REQUIREMENT ->
All of the data must be output exactly, with every picture left out.

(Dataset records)
* * *

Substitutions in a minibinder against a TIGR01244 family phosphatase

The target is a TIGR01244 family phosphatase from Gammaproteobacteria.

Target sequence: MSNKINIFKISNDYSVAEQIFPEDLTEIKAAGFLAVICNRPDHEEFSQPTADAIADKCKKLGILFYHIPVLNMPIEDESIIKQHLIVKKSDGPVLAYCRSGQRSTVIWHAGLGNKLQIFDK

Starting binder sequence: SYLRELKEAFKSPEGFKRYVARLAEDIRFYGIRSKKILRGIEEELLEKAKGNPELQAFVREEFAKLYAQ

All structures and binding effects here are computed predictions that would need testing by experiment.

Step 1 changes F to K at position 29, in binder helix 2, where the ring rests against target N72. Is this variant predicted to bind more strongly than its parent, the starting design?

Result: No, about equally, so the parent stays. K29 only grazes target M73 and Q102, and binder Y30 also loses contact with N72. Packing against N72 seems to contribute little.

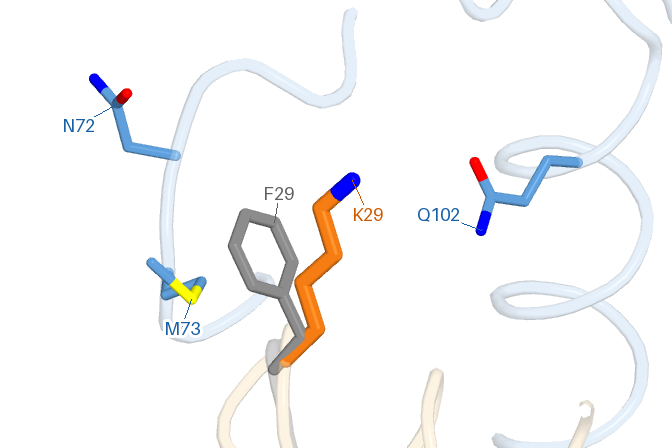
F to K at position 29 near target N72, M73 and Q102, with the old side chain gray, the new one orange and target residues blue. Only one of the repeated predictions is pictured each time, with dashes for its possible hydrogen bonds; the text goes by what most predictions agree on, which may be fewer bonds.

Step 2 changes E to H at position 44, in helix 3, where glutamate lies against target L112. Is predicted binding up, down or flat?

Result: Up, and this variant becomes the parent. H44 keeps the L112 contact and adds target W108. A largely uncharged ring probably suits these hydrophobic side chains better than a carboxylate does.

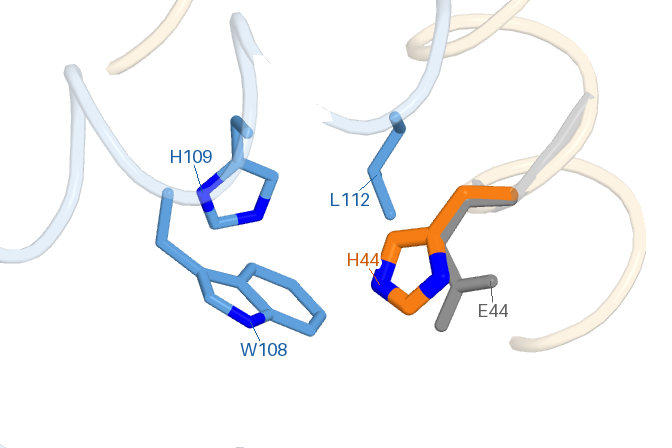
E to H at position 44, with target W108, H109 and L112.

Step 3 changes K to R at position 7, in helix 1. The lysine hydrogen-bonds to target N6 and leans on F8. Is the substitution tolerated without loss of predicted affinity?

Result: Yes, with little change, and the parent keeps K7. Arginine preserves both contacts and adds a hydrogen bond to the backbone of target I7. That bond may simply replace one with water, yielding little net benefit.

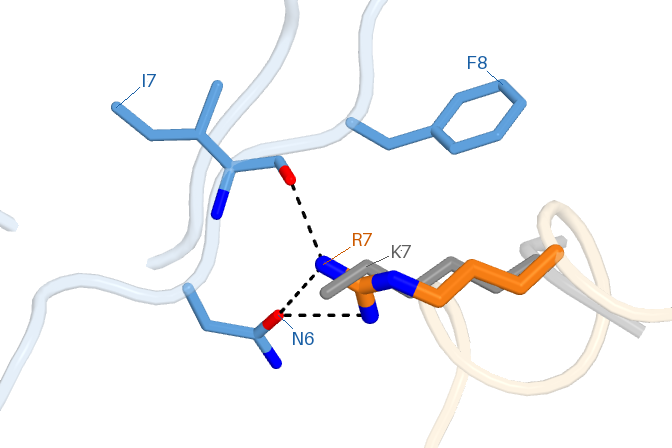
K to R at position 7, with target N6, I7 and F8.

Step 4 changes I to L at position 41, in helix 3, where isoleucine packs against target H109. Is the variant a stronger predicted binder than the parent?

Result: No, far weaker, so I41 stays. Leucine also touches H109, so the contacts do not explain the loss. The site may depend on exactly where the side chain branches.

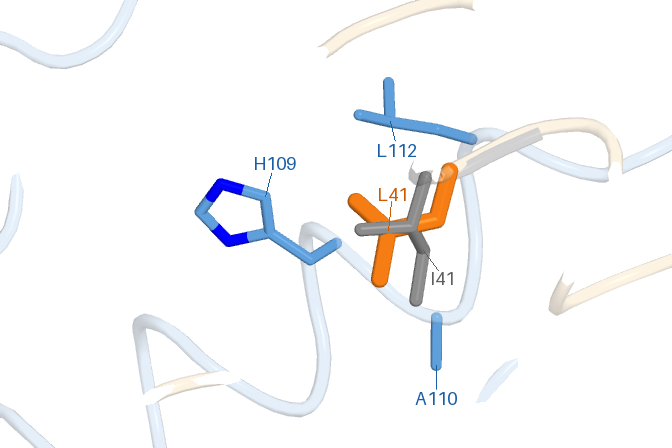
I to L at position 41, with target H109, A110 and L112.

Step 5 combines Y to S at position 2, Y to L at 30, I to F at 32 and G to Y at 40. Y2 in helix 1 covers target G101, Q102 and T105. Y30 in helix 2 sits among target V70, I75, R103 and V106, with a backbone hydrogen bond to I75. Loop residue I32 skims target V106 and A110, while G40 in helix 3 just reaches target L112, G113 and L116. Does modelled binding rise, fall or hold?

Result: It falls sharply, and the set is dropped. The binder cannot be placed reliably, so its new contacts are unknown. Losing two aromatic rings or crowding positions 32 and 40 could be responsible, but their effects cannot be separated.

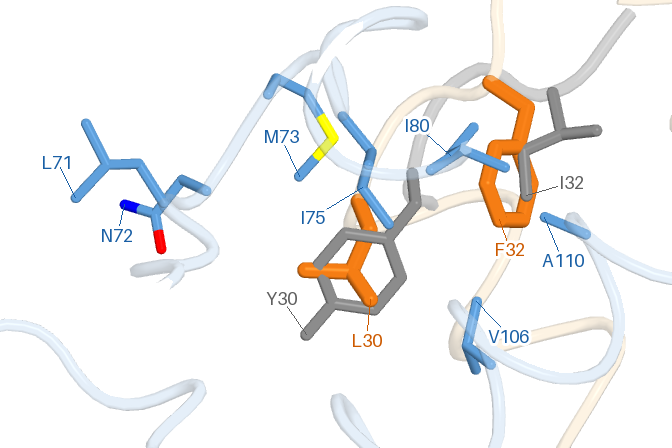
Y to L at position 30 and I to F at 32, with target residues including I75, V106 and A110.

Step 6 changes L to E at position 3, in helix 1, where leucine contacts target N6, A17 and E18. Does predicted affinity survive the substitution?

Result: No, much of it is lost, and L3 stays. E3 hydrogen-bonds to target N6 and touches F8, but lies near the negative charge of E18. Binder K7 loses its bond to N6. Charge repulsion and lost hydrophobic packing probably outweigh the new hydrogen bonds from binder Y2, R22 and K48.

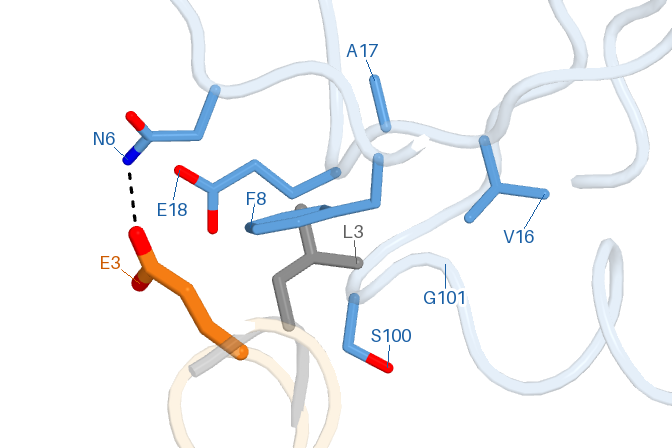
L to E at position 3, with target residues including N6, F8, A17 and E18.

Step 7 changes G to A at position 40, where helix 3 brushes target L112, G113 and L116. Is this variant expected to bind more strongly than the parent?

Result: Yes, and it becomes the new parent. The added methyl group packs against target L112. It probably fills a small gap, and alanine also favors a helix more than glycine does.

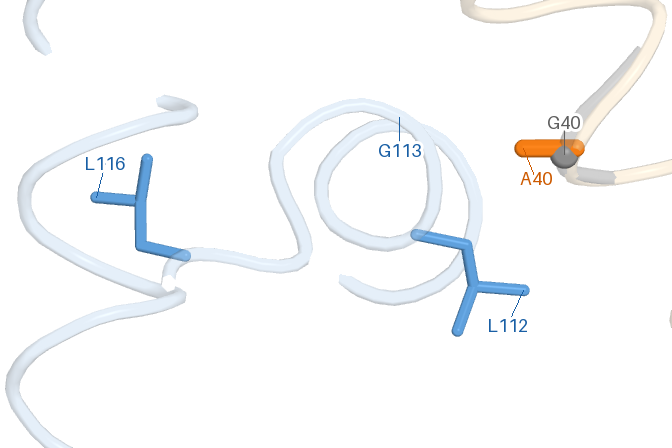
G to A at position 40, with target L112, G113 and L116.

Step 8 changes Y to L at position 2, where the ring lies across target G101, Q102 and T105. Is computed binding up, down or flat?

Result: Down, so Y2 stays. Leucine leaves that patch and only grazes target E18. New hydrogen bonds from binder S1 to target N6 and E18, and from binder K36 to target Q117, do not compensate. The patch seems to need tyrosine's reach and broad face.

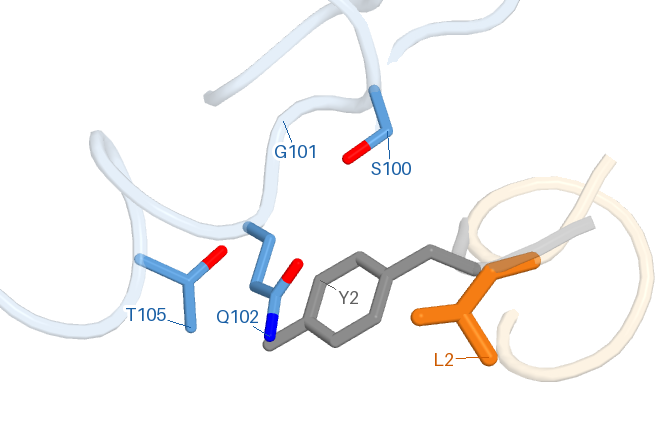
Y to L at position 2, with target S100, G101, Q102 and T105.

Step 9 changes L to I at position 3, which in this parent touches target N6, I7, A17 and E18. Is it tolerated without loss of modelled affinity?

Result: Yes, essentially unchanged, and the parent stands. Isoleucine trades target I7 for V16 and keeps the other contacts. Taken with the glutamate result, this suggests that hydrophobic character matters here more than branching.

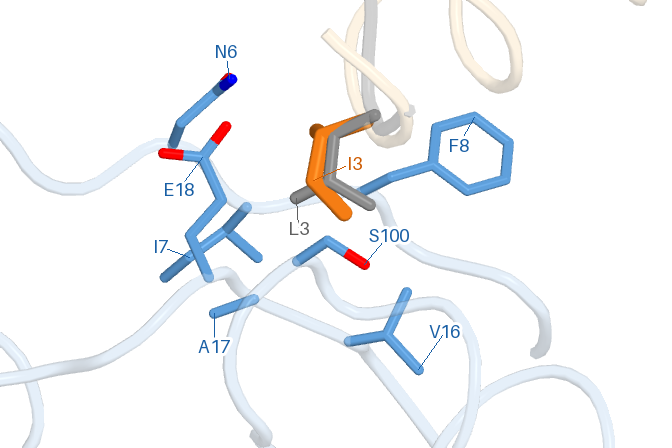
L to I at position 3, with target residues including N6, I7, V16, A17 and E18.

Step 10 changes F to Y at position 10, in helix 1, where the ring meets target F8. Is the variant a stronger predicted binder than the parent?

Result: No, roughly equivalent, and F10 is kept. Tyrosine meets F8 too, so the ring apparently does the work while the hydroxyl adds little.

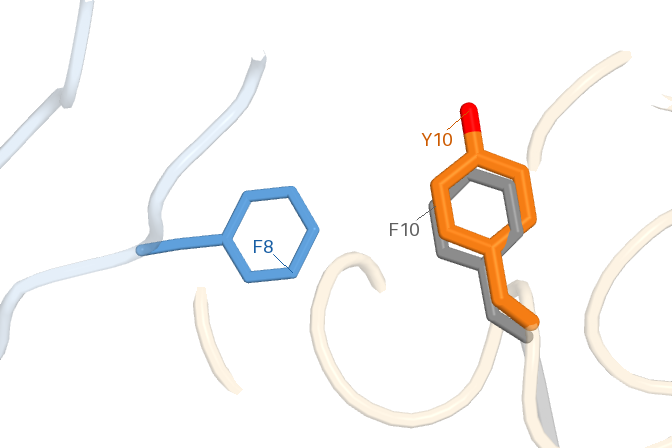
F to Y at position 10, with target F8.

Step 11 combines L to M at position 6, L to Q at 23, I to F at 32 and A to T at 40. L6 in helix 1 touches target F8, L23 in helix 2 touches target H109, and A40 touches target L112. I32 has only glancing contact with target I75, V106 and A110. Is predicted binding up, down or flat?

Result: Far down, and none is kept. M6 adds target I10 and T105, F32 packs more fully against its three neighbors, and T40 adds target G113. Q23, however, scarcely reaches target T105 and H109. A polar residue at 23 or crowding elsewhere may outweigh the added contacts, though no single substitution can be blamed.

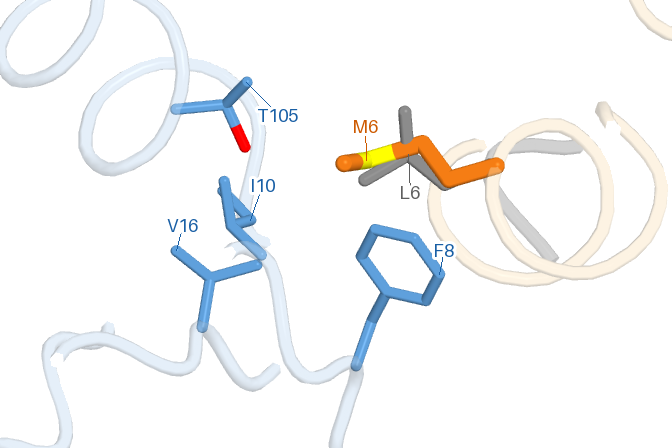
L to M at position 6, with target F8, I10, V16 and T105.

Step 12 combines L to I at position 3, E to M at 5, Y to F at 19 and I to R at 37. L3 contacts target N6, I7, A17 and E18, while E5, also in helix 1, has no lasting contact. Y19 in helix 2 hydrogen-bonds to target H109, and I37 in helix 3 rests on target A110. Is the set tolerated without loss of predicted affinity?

* * *

SOLVED PROBLEM ->
Substitutions in a minibinder against a TIGR01244 family phosphatase

The target is a TIGR01244 family phosphatase from Gammaproteobacteria.

Target sequence: MSNKINIFKISNDYSVAEQIFPEDLTEIKAAGFLAVICNRPDHEEFSQPTADAIADKCKKLGILFYHIPVLNMPIEDESIIKQHLIVKKSDGPVLAYCRSGQRSTVIWHAGLGNKLQIFDK

Starting binder sequence: SYLRELKEAFKSPEGFKRYVARLAEDIRFYGIRSKKILRGIEEELLEKAKGNPELQAFVREEFAKLYAQ

All structures and binding effects here are computed predictions that would need testing by experiment.

Step 1 changes F to K at position 29, in binder helix 2, where the ring rests against target N72. Is this variant predicted to bind more strongly than its parent, the starting design?

Result: No, about equally, so the parent stays. K29 only grazes target M73 and Q102, and binder Y30 also loses contact with N72. Packing against N72 seems to contribute little.

F to K at position 29 near target N72, M73 and Q102, with the old side chain gray, the new one orange and target residues blue. Only one of the repeated predictions is pictured each time, with dashes for its possible hydrogen bonds; the text goes by what most predictions agree on, which may be fewer bonds.

Step 2 changes E to H at position 44, in helix 3, where glutamate lies against target L112. Is predicted binding up, down or flat?

Result: Up, and this variant becomes the parent. H44 keeps the L112 contact and adds target W108. A largely uncharged ring probably suits these hydrophobic side chains better than a carboxylate does.

E to H at position 44, with target W108, H109 and L112.

Step 3 changes K to R at position 7, in helix 1. The lysine hydrogen-bonds to target N6 and leans on F8. Is the substitution tolerated without loss of predicted affinity?

Result: Yes, with little change, and the parent keeps K7. Arginine preserves both contacts and adds a hydrogen bond to the backbone of target I7. That bond may simply replace one with water, yielding little net benefit.

K to R at position 7, with target N6, I7 and F8.

Step 4 changes I to L at position 41, in helix 3, where isoleucine packs against target H109. Is the variant a stronger predicted binder than the parent?

Result: No, far weaker, so I41 stays. Leucine also touches H109, so the contacts do not explain the loss. The site may depend on exactly where the side chain branches.

I to L at position 41, with target H109, A110 and L112.

Step 5 combines Y to S at position 2, Y to L at 30, I to F at 32 and G to Y at 40. Y2 in helix 1 covers target G101, Q102 and T105. Y30 in helix 2 sits among target V70, I75, R103 and V106, with a backbone hydrogen bond to I75. Loop residue I32 skims target V106 and A110, while G40 in helix 3 just reaches target L112, G113 and L116. Does modelled binding rise, fall or hold?

Result: It falls sharply, and the set is dropped. The binder cannot be placed reliably, so its new contacts are unknown. Losing two aromatic rings or crowding positions 32 and 40 could be responsible, but their effects cannot be separated.

Y to L at position 30 and I to F at 32, with target residues including I75, V106 and A110.

Step 6 changes L to E at position 3, in helix 1, where leucine contacts target N6, A17 and E18. Does predicted affinity survive the substitution?

Result: No, much of it is lost, and L3 stays. E3 hydrogen-bonds to target N6 and touches F8, but lies near the negative charge of E18. Binder K7 loses its bond to N6. Charge repulsion and lost hydrophobic packing probably outweigh the new hydrogen bonds from binder Y2, R22 and K48.

L to E at position 3, with target residues including N6, F8, A17 and E18.

Step 7 changes G to A at position 40, where helix 3 brushes target L112, G113 and L116. Is this variant expected to bind more strongly than the parent?

Result: Yes, and it becomes the new parent. The added methyl group packs against target L112. It probably fills a small gap, and alanine also favors a helix more than glycine does.

G to A at position 40, with target L112, G113 and L116.

Step 8 changes Y to L at position 2, where the ring lies across target G101, Q102 and T105. Is computed binding up, down or flat?

Result: Down, so Y2 stays. Leucine leaves that patch and only grazes target E18. New hydrogen bonds from binder S1 to target N6 and E18, and from binder K36 to target Q117, do not compensate. The patch seems to need tyrosine's reach and broad face.

Y to L at position 2, with target S100, G101, Q102 and T105.

Step 9 changes L to I at position 3, which in this parent touches target N6, I7, A17 and E18. Is it tolerated without loss of modelled affinity?

Result: Yes, essentially unchanged, and the parent stands. Isoleucine trades target I7 for V16 and keeps the other contacts. Taken with the glutamate result, this suggests that hydrophobic character matters here more than branching.

L to I at position 3, with target residues including N6, I7, V16, A17 and E18.

Step 10 changes F to Y at position 10, in helix 1, where the ring meets target F8. Is the variant a stronger predicted binder than the parent?

Result: No, roughly equivalent, and F10 is kept. Tyrosine meets F8 too, so the ring apparently does the work while the hydroxyl adds little.

F to Y at position 10, with target F8.

Step 11 combines L to M at position 6, L to Q at 23, I to F at 32 and A to T at 40. L6 in helix 1 touches target F8, L23 in helix 2 touches target H109, and A40 touches target L112. I32 has only glancing contact with target I75, V106 and A110. Is predicted binding up, down or flat?

Result: Far down, and none is kept. M6 adds target I10 and T105, F32 packs more fully against its three neighbors, and T40 adds target G113. Q23, however, scarcely reaches target T105 and H109. A polar residue at 23 or crowding elsewhere may outweigh the added contacts, though no single substitution can be blamed.

L to M at position 6, with target F8, I10, V16 and T105.

Step 12 combines L to I at position 3, E to M at 5, Y to F at 19 and I to R at 37. L3 contacts target N6, I7, A17 and E18, while E5, also in helix 1, has no lasting contact. Y19 in helix 2 hydrogen-bonds to target H109, and I37 in helix 3 rests on target A110. Is the set tolerated without loss of predicted affinity?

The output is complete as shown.